▶ [Required action] Starting with the line that contains "Starting antibody Fv, with" and stopping after the line that contains "This is the", return each line below exactly as written, with no others.

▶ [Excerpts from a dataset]
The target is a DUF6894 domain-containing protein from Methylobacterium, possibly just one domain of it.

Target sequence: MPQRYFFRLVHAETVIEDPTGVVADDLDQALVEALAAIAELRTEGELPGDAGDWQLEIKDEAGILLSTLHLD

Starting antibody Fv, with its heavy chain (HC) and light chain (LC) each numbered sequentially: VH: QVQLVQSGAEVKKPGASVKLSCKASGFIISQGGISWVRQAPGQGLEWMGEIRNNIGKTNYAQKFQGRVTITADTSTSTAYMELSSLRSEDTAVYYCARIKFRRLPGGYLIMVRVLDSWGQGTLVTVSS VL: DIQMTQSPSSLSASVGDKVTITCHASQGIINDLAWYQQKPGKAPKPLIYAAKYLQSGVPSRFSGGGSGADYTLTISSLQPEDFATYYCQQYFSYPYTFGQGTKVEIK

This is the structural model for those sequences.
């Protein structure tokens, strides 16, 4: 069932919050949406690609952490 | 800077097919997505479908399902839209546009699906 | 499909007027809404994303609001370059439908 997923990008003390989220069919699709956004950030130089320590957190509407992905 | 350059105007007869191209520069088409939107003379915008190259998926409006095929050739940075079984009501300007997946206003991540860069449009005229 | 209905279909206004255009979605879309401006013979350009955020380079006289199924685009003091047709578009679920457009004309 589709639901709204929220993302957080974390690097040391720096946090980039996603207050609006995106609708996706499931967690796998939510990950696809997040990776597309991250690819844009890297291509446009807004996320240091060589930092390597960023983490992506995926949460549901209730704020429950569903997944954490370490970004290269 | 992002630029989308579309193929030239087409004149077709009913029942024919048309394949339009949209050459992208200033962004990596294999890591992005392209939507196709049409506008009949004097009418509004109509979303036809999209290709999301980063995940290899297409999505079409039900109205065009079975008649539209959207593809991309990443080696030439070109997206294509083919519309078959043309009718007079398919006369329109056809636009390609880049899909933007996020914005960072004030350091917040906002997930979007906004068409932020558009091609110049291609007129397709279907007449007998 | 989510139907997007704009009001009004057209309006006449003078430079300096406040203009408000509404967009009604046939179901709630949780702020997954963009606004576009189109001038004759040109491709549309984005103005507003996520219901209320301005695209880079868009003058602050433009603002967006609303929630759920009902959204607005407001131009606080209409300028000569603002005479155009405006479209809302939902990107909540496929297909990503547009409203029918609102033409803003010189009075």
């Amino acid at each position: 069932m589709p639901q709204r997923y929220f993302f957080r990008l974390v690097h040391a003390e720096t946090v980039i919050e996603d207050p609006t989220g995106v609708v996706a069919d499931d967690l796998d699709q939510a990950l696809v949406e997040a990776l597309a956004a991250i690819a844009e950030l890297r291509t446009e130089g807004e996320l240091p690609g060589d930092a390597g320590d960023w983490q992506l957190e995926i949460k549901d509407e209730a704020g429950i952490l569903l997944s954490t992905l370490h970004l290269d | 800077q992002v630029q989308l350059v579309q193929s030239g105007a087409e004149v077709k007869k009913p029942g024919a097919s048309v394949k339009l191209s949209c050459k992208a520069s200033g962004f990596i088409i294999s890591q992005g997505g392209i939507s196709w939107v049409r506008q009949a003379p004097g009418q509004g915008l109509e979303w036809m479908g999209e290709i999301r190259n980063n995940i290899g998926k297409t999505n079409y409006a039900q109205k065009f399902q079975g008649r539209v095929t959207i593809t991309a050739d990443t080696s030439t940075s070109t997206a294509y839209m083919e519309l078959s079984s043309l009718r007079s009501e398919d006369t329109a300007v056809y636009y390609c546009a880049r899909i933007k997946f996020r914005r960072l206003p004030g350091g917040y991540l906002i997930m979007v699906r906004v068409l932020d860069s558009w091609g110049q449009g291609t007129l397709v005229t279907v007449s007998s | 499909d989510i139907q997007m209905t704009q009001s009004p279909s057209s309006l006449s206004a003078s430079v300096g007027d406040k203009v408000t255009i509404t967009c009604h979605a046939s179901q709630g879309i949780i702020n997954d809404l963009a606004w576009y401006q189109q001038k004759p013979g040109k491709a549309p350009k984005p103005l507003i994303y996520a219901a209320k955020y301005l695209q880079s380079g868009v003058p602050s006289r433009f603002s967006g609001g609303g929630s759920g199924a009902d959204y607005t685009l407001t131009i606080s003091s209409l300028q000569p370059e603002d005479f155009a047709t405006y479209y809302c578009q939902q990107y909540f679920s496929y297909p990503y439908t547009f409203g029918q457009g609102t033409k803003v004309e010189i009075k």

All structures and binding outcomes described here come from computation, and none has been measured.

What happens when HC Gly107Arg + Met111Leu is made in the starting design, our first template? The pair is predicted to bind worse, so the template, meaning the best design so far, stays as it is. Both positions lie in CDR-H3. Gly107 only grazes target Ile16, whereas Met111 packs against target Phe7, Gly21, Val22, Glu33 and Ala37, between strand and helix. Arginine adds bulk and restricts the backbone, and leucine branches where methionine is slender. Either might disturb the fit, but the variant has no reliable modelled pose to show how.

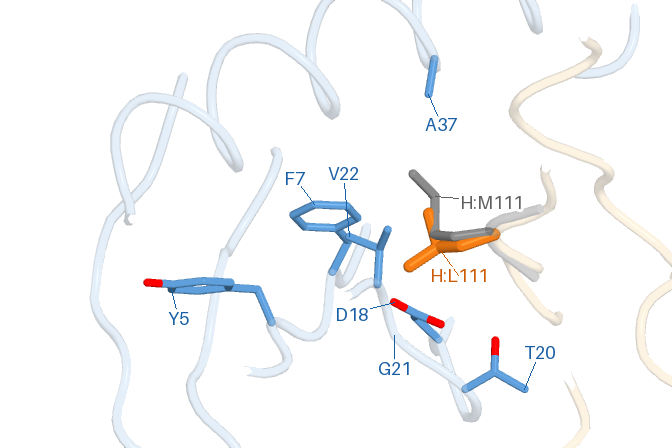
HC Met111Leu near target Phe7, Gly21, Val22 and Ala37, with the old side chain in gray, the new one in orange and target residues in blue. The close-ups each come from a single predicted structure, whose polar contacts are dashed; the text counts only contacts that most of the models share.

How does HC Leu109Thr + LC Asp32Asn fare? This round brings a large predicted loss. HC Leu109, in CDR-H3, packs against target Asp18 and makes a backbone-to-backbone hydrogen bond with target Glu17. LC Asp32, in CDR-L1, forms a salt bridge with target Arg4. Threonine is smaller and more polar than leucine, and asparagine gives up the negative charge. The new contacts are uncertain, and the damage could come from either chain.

▶ [Your solution]
Starting antibody Fv, with its heavy chain (HC) and light chain (LC) each numbered sequentially: VH: QVQLVQSGAEVKKPGASVKLSCKASGFIISQGGISWVRQAPGQGLEWMGEIRNNIGKTNYAQKFQGRVTITADTSTSTAYMELSSLRSEDTAVYYCARIKFRRLPGGYLIMVRVLDSWGQGTLVTVSS VL: DIQMTQSPSSLSASVGDKVTITCHASQGIINDLAWYQQKPGKAPKPLIYAAKYLQSGVPSRFSGGGSGADYTLTISSLQPEDFATYYCQQYFSYPYTFGQGTKVEIK

This is the structural model for those sequences.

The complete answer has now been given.